_Try it_
If a line in the listing includes the word "residues", copy it out.

_Record excerpts_
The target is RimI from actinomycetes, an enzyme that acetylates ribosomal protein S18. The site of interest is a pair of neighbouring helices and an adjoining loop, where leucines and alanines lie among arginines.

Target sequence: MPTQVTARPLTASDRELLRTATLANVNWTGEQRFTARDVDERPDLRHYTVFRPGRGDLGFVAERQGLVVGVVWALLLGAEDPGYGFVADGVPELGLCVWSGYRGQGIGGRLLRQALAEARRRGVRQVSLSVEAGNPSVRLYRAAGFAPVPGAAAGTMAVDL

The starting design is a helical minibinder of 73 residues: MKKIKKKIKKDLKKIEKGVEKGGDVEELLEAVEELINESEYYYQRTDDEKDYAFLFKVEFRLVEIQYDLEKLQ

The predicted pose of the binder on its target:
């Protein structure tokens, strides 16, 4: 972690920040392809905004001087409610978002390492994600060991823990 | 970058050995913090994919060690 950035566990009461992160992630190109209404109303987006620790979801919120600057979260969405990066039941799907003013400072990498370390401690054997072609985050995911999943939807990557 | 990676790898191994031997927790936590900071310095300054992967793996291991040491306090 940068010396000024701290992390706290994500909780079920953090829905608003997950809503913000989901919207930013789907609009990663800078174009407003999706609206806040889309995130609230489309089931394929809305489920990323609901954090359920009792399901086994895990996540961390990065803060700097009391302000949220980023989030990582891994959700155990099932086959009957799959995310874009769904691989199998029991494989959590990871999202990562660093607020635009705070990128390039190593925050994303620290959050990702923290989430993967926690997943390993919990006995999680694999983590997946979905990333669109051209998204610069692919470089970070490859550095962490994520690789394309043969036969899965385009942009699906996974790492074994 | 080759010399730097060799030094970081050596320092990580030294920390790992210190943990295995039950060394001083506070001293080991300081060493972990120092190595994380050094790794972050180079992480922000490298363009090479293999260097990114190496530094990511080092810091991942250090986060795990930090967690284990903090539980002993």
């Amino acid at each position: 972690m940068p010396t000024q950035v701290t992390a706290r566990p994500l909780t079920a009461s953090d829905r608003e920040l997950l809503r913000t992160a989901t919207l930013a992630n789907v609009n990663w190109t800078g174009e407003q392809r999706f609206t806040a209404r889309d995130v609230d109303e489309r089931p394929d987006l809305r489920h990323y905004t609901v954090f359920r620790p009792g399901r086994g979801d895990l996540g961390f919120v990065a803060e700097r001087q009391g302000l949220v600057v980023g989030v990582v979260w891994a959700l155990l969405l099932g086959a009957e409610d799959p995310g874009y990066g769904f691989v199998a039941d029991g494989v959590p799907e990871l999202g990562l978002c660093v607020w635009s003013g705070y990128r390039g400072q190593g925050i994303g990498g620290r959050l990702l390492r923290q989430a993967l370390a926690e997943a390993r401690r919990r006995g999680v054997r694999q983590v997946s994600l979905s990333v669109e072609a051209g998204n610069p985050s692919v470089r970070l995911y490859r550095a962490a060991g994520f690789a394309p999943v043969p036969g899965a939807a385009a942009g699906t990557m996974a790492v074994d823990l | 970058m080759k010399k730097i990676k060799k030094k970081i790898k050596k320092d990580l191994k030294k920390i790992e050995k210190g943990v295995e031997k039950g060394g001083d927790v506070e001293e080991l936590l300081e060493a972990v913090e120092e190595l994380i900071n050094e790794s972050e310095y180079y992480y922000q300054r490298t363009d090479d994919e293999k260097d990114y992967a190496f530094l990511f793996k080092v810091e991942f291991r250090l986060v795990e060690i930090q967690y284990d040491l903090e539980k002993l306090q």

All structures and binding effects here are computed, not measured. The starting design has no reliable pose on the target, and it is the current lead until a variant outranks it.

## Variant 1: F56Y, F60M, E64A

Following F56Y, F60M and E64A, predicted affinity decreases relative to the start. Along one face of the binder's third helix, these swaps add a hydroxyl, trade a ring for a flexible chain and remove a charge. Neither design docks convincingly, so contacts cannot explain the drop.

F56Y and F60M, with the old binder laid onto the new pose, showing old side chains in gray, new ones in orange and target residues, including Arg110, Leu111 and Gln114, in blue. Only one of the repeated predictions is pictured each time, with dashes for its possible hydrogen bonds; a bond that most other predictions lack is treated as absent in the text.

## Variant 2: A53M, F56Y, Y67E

_Answer to this task_
The starting design is a helical minibinder of 73 residues: MKKIKKKIKKDLKKIEKGVEKGGDVEELLEAVEELINESEYYYQRTDDEKDYAFLFKVEFRLVEIQYDLEKLQ
F56Y and F60M, with the old binder laid onto the new pose, showing old side chains in gray, new ones in orange and target residues, including Arg110, Leu111 and Gln114, in blue. Only one of the repeated predictions is pictured each time, with dashes for its possible hydrogen bonds; a bond that most other predictions lack is treated as absent in the text.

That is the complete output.